‘. . . few details at this hour, Tom. What sources are telling this network unofficially is that the circumstances in which Mr Forbes was found were—’ and here the reporter made a great show of looking down and checking his notebook, ‘—bizarre.’
‘Bizarre?’ echoed Maggie.
‘Let me in and I’ll tell you.’
‘You’re here?’
‘Cab just pulled up.’
Now she needed to absorb the strangeness both of what she had just heard on the television and the notion of Stuart Goldstein in her apartment building. Whatever affinity she felt for him as a colleague, she would never have described him as a friend. He hadn’t been to her place, she hadn’t been to his; that line had never been crossed.
‘You’re here,’ she said again, uselessly. ‘Can you give me five minutes?’
‘Two.’
Under the duvet, she was wearing only a man’s T-shirt – white, large and bearing the name of an Israeli basketball team. It had belonged to Uri, though she had never worn it while they were together. But last night she had dug it out, smelling it before putting it on, even though she knew the scent of him had been washed away long ago.

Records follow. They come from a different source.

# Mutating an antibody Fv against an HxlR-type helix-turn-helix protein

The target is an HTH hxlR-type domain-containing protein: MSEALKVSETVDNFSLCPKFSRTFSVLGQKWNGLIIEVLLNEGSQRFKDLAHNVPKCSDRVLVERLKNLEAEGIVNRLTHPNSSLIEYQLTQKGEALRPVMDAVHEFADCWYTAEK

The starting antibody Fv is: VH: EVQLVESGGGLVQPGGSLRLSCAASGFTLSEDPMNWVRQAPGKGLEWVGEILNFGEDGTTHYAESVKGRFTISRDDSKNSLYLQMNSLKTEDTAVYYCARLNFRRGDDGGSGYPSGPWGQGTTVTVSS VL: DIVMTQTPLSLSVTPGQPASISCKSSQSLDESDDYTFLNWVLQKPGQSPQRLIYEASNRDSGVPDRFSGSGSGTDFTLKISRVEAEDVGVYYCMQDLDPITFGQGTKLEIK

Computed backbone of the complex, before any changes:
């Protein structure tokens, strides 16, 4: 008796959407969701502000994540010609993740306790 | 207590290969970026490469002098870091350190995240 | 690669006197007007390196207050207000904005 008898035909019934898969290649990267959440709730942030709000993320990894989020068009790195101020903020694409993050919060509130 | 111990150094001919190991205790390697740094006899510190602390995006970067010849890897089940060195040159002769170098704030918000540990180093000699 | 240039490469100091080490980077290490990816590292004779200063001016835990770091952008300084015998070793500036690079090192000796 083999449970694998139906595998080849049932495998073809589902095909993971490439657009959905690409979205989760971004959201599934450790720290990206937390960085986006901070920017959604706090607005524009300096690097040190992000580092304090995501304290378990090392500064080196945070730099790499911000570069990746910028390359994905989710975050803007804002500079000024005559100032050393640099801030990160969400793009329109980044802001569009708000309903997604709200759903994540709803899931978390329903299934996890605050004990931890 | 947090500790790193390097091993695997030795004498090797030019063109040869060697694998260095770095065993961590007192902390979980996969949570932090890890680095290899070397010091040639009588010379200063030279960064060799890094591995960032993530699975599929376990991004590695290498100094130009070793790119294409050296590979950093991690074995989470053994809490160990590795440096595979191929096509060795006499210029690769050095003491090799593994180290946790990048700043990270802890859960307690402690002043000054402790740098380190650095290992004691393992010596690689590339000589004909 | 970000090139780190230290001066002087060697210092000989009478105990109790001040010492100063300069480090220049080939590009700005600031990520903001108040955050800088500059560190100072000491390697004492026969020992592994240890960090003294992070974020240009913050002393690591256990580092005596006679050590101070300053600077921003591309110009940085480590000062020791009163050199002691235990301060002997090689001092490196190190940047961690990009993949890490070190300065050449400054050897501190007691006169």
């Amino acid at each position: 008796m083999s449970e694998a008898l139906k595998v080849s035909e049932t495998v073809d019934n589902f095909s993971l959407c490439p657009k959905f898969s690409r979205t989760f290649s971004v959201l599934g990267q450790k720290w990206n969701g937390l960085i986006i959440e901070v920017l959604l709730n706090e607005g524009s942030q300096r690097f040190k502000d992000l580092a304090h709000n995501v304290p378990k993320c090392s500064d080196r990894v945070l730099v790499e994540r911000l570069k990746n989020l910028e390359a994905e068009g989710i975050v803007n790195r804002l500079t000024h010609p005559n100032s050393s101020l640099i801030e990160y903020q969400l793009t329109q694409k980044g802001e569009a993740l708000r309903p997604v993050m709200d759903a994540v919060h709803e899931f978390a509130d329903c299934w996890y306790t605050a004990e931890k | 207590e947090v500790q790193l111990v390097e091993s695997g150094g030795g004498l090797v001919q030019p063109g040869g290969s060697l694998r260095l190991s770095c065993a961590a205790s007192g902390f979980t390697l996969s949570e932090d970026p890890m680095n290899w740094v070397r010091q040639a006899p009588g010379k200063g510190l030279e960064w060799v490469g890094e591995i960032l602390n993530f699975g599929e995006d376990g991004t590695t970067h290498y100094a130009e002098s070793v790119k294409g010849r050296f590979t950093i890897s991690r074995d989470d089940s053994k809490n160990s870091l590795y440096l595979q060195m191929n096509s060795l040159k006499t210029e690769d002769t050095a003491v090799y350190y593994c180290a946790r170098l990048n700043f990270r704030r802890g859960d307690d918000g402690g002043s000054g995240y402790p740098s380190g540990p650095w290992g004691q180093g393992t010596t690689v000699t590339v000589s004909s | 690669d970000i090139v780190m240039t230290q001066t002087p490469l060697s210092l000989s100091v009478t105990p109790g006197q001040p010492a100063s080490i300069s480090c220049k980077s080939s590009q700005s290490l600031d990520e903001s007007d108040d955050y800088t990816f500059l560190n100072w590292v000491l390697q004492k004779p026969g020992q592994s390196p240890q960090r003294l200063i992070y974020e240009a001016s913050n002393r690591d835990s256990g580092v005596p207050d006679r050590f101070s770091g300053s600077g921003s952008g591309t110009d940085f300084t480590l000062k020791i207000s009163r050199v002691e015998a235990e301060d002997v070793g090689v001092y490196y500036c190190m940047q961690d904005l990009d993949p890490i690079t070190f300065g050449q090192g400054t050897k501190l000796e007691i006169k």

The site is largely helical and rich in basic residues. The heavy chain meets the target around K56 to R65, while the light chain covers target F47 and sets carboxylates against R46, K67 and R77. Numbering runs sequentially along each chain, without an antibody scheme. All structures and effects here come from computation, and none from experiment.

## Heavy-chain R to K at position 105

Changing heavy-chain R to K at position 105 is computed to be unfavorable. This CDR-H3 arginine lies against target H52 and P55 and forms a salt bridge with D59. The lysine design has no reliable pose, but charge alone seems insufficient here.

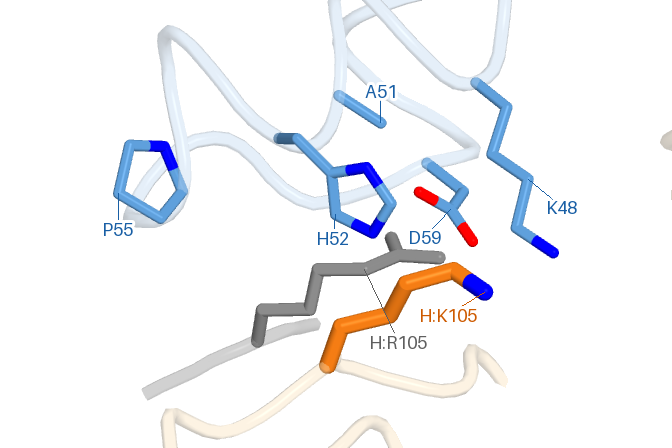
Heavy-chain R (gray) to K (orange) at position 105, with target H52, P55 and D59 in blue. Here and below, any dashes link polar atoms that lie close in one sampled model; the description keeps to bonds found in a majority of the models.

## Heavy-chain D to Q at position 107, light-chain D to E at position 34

As she rushed to pull on a pair of jeans and to find a sweater, grateful that Stuart would take longer than most to get into her building, into the elevator and out again, she kept one ear on the intriguing tale tumbling out of the TV.
‘. . . we’re not able to disclose all the circumstances of Mr Forbes’s death at this time, Dan, and that’s not only because some of our sources are speaking only on background. It’s also because this is a family network and it’s still early on in the day.’
What were they talking about? What on earth had happened to Vic Forbes that they couldn’t give the details? Last night she and the rest of the band of brothers who had got Stephen Baker elected President had sat there facing a series of brick walls. There had been no good options. Whichever path they took, Vic Forbes with his bald head and his thin, bland, smiling face had stood there blocking their escape.
And now he was gone, helpfully magicked away and just in the nick of time.
She heard the knock on the door and the unmistakable sound of Stuart Goldstein’s breathless panting outside. She did a last scope of the apartment, scanning for potential embarrassment. Now that she had closed the door to her bedroom, the place looked tidy enough. One of the advantages of Washington hours: you were barely home long enough to make the place a mess.
But still, and even in just that brief glimpse, she had seen something that had made her not quite embarrassed – no dirty laundry on the floor – but ever so slightly ashamed. In that short, stabbing second she experienced the apartment as if through the eyes of another.
She had seen that it was elegant, located in the much-admired art-deco grandeur of the Kennedy-Warren building, and stylishly furnished, with a sprinkling of items that hinted at her past life of constant and exotic travel. But she had also seen that it was, however subtly, empty. That it was, visible to the naked eye, the home of a person alone. And, her eye falling on the crisping leaves of a dying ficus, one without the nurturing ability even to keep a houseplant alive.